### WHAT YOU HAVE TO DO
Every entry below should appear in the answer exactly as written, apart from the pictures.

### MATERIAL PROVIDED
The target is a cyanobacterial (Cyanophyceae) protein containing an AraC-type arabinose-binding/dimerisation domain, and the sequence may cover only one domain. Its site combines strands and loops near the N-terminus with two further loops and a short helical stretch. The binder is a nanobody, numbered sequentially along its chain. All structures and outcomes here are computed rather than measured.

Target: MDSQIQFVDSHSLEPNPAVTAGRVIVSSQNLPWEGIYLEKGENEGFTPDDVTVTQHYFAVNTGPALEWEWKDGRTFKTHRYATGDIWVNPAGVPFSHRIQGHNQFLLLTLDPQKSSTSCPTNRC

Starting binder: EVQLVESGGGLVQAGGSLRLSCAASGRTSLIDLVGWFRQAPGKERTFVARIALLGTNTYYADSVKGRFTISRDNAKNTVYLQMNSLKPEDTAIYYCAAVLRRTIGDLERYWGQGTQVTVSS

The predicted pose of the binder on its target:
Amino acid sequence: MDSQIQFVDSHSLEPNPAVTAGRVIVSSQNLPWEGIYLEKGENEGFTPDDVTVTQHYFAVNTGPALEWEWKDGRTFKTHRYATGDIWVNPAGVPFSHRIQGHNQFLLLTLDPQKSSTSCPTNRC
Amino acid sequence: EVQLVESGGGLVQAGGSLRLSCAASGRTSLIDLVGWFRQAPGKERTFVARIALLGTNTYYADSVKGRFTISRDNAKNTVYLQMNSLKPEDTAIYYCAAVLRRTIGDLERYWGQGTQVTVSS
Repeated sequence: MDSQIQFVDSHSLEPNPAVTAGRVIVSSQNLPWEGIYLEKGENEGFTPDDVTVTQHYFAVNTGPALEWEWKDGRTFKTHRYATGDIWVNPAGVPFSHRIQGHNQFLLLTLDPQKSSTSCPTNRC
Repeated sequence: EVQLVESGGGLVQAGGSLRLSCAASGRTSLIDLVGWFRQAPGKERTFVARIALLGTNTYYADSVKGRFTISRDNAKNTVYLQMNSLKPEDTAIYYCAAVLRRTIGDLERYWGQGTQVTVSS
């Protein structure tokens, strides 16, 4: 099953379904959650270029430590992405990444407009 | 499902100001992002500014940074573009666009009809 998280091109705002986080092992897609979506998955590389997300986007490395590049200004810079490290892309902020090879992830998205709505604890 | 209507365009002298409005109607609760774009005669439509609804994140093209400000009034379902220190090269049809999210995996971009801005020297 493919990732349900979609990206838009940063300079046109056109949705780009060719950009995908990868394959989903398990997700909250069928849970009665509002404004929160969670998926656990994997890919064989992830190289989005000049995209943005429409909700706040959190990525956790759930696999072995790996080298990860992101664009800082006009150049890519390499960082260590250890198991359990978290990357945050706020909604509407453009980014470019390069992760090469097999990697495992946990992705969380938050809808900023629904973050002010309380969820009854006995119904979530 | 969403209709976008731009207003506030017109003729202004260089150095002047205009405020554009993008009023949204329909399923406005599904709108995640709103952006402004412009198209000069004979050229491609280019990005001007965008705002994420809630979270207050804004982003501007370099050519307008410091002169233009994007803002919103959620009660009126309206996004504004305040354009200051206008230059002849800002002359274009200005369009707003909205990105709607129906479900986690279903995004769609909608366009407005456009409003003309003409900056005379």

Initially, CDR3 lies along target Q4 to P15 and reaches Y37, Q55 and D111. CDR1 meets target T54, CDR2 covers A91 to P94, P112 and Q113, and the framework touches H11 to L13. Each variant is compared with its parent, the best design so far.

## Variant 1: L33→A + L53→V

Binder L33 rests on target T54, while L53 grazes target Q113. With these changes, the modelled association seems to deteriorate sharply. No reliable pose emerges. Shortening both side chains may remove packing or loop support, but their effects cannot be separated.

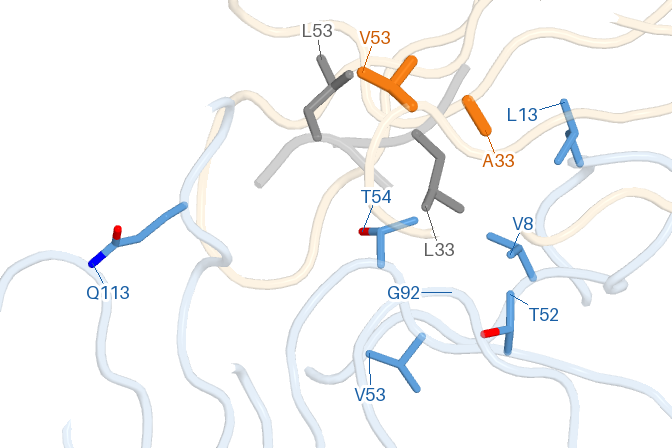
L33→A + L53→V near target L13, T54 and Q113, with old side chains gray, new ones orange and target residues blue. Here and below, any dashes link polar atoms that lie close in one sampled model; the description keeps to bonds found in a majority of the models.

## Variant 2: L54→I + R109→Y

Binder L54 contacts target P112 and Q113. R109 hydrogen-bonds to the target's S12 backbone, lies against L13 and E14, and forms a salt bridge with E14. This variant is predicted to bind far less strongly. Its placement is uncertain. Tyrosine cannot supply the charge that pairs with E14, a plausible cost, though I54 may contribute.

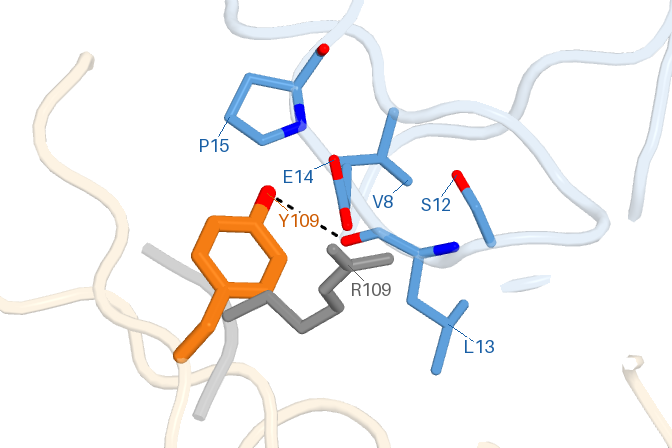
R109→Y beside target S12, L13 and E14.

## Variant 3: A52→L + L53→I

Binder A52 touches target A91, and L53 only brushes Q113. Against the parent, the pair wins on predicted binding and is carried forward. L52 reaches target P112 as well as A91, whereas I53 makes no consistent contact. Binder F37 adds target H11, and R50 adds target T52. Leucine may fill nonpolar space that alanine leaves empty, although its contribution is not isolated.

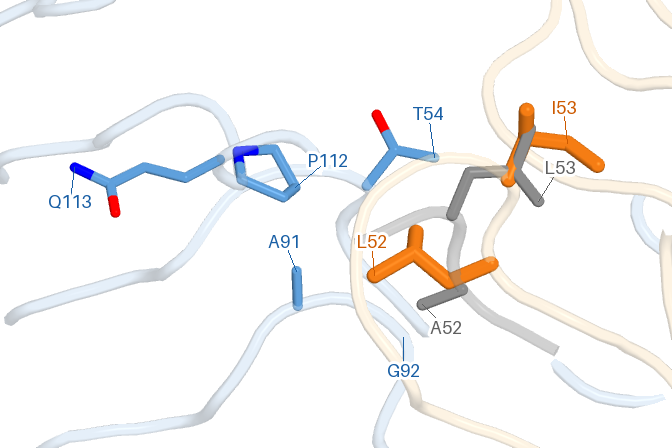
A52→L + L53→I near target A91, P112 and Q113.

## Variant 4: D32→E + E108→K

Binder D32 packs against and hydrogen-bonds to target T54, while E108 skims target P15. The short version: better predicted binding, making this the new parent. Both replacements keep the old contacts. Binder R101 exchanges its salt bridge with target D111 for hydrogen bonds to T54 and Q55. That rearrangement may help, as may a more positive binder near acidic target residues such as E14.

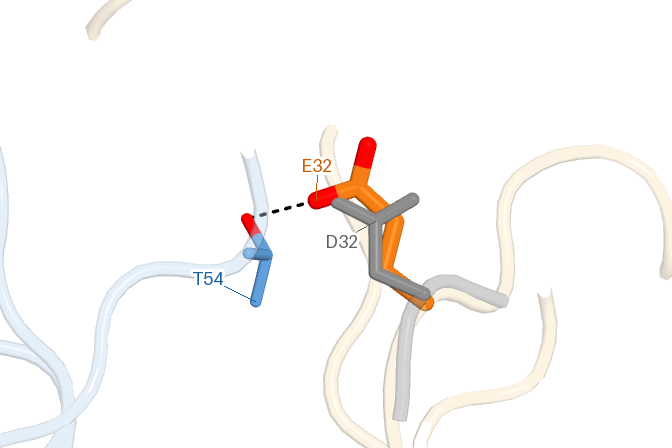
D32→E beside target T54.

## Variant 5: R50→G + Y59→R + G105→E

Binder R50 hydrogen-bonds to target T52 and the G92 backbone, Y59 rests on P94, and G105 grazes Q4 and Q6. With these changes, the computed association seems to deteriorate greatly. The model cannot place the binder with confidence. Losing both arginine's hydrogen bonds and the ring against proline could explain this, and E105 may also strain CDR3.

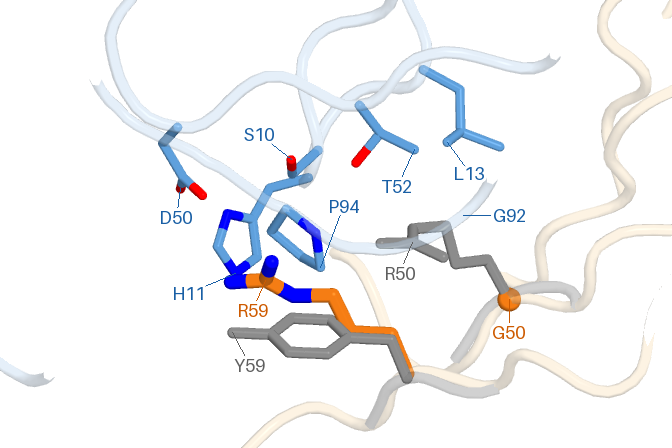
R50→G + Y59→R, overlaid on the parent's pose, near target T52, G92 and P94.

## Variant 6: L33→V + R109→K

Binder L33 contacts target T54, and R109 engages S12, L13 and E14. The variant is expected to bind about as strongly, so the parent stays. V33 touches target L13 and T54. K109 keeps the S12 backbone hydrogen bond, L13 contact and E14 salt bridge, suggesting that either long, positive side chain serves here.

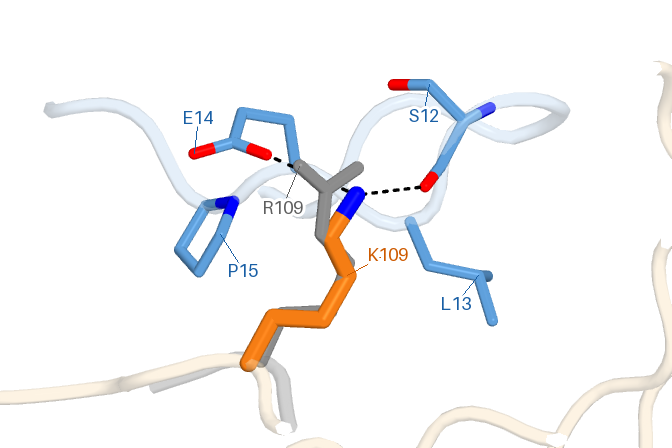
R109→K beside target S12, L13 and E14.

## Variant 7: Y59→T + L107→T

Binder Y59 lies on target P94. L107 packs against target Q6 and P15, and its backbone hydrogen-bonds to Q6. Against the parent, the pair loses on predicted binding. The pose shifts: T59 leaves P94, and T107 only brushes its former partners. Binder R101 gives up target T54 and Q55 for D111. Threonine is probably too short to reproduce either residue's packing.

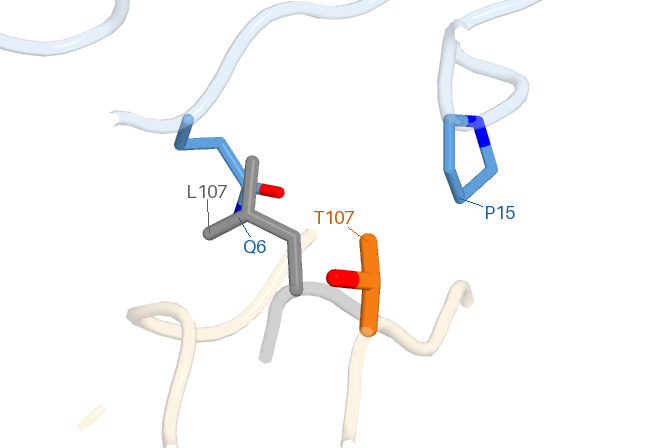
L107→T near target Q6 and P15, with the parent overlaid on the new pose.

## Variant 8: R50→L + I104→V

### COMPLETED TASK
The target is a cyanobacterial (Cyanophyceae) protein containing an AraC-type arabinose-binding/dimerisation domain, and the sequence may cover only one domain. Its site combines strands and loops near the N-terminus with two further loops and a short helical stretch. The binder is a nanobody, numbered sequentially along its chain. All structures and outcomes here are computed rather than measured.

Target: MDSQIQFVDSHSLEPNPAVTAGRVIVSSQNLPWEGIYLEKGENEGFTPDDVTVTQHYFAVNTGPALEWEWKDGRTFKTHRYATGDIWVNPAGVPFSHRIQGHNQFLLLTLDPQKSSTSCPTNRC

Starting binder: EVQLVESGGGLVQAGGSLRLSCAASGRTSLIDLVGWFRQAPGKERTFVARIALLGTNTYYADSVKGRFTISRDNAKNTVYLQMNSLKPEDTAIYYCAAVLRRTIGDLERYWGQGTQVTVSS

The predicted pose of the binder on its target:
Amino acid sequence: MDSQIQFVDSHSLEPNPAVTAGRVIVSSQNLPWEGIYLEKGENEGFTPDDVTVTQHYFAVNTGPALEWEWKDGRTFKTHRYATGDIWVNPAGVPFSHRIQGHNQFLLLTLDPQKSSTSCPTNRC
Amino acid sequence: EVQLVESGGGLVQAGGSLRLSCAASGRTSLIDLVGWFRQAPGKERTFVARIALLGTNTYYADSVKGRFTISRDNAKNTVYLQMNSLKPEDTAIYYCAAVLRRTIGDLERYWGQGTQVTVSS
Repeated sequence: MDSQIQFVDSHSLEPNPAVTAGRVIVSSQNLPWEGIYLEKGENEGFTPDDVTVTQHYFAVNTGPALEWEWKDGRTFKTHRYATGDIWVNPAGVPFSHRIQGHNQFLLLTLDPQKSSTSCPTNRC
Repeated sequence: EVQLVESGGGLVQAGGSLRLSCAASGRTSLIDLVGWFRQAPGKERTFVARIALLGTNTYYADSVKGRFTISRDNAKNTVYLQMNSLKPEDTAIYYCAAVLRRTIGDLERYWGQGTQVTVSS
């Protein structure tokens, strides 16, 4: 099953379904959650270029430590992405990444407009 | 499902100001992002500014940074573009666009009809 998280091109705002986080092992897609979506998955590389997300986007490395590049200004810079490290892309902020090879992830998205709505604890 | 209507365009002298409005109607609760774009005669439509609804994140093209400000009034379902220190090269049809999210995996971009801005020297 493919990732349900979609990206838009940063300079046109056109949705780009060719950009995908990868394959989903398990997700909250069928849970009665509002404004929160969670998926656990994997890919064989992830190289989005000049995209943005429409909700706040959190990525956790759930696999072995790996080298990860992101664009800082006009150049890519390499960082260590250890198991359990978290990357945050706020909604509407453009980014470019390069992760090469097999990697495992946990992705969380938050809808900023629904973050002010309380969820009854006995119904979530 | 969403209709976008731009207003506030017109003729202004260089150095002047205009405020554009993008009023949204329909399923406005599904709108995640709103952006402004412009198209000069004979050229491609280019990005001007965008705002994420809630979270207050804004982003501007370099050519307008410091002169233009994007803002919103959620009660009126309206996004504004305040354009200051206008230059002849800002002359274009200005369009707003909205990105709607129906479900986690279903995004769609909608366009407005456009409003003309003409900056005379």

Initially, CDR3 lies along target Q4 to P15 and reaches Y37, Q55 and D111. CDR1 meets target T54, CDR2 covers A91 to P94, P112 and Q113, and the framework touches H11 to L13. Each variant is compared with its parent, the best design so far.

## Variant 1: L33→A + L53→V

Binder L33 rests on target T54, while L53 grazes target Q113. With these changes, the modelled association seems to deteriorate sharply. No reliable pose emerges. Shortening both side chains may remove packing or loop support, but their effects cannot be separated.

L33→A + L53→V near target L13, T54 and Q113, with old side chains gray, new ones orange and target residues blue. Here and below, any dashes link polar atoms that lie close in one sampled model; the description keeps to bonds found in a majority of the models.

## Variant 2: L54→I + R109→Y

Binder L54 contacts target P112 and Q113. R109 hydrogen-bonds to the target's S12 backbone, lies against L13 and E14, and forms a salt bridge with E14. This variant is predicted to bind far less strongly. Its placement is uncertain. Tyrosine cannot supply the charge that pairs with E14, a plausible cost, though I54 may contribute.

R109→Y beside target S12, L13 and E14.

## Variant 3: A52→L + L53→I

Binder A52 touches target A91, and L53 only brushes Q113. Against the parent, the pair wins on predicted binding and is carried forward. L52 reaches target P112 as well as A91, whereas I53 makes no consistent contact. Binder F37 adds target H11, and R50 adds target T52. Leucine may fill nonpolar space that alanine leaves empty, although its contribution is not isolated.

A52→L + L53→I near target A91, P112 and Q113.

## Variant 4: D32→E + E108→K

Binder D32 packs against and hydrogen-bonds to target T54, while E108 skims target P15. The short version: better predicted binding, making this the new parent. Both replacements keep the old contacts. Binder R101 exchanges its salt bridge with target D111 for hydrogen bonds to T54 and Q55. That rearrangement may help, as may a more positive binder near acidic target residues such as E14.

D32→E beside target T54.

## Variant 5: R50→G + Y59→R + G105→E

Binder R50 hydrogen-bonds to target T52 and the G92 backbone, Y59 rests on P94, and G105 grazes Q4 and Q6. With these changes, the computed association seems to deteriorate greatly. The model cannot place the binder with confidence. Losing both arginine's hydrogen bonds and the ring against proline could explain this, and E105 may also strain CDR3.

R50→G + Y59→R, overlaid on the parent's pose, near target T52, G92 and P94.

## Variant 6: L33→V + R109→K

Binder L33 contacts target T54, and R109 engages S12, L13 and E14. The variant is expected to bind about as strongly, so the parent stays. V33 touches target L13 and T54. K109 keeps the S12 backbone hydrogen bond, L13 contact and E14 salt bridge, suggesting that either long, positive side chain serves here.

R109→K beside target S12, L13 and E14.

## Variant 7: Y59→T + L107→T

Binder Y59 lies on target P94. L107 packs against target Q6 and P15, and its backbone hydrogen-bonds to Q6. Against the parent, the pair loses on predicted binding. The pose shifts: T59 leaves P94, and T107 only brushes its former partners. Binder R101 gives up target T54 and Q55 for D111. Threonine is probably too short to reproduce either residue's packing.

L107→T near target Q6 and P15, with the parent overlaid on the new pose.

## Variant 8: R50→L + I104→V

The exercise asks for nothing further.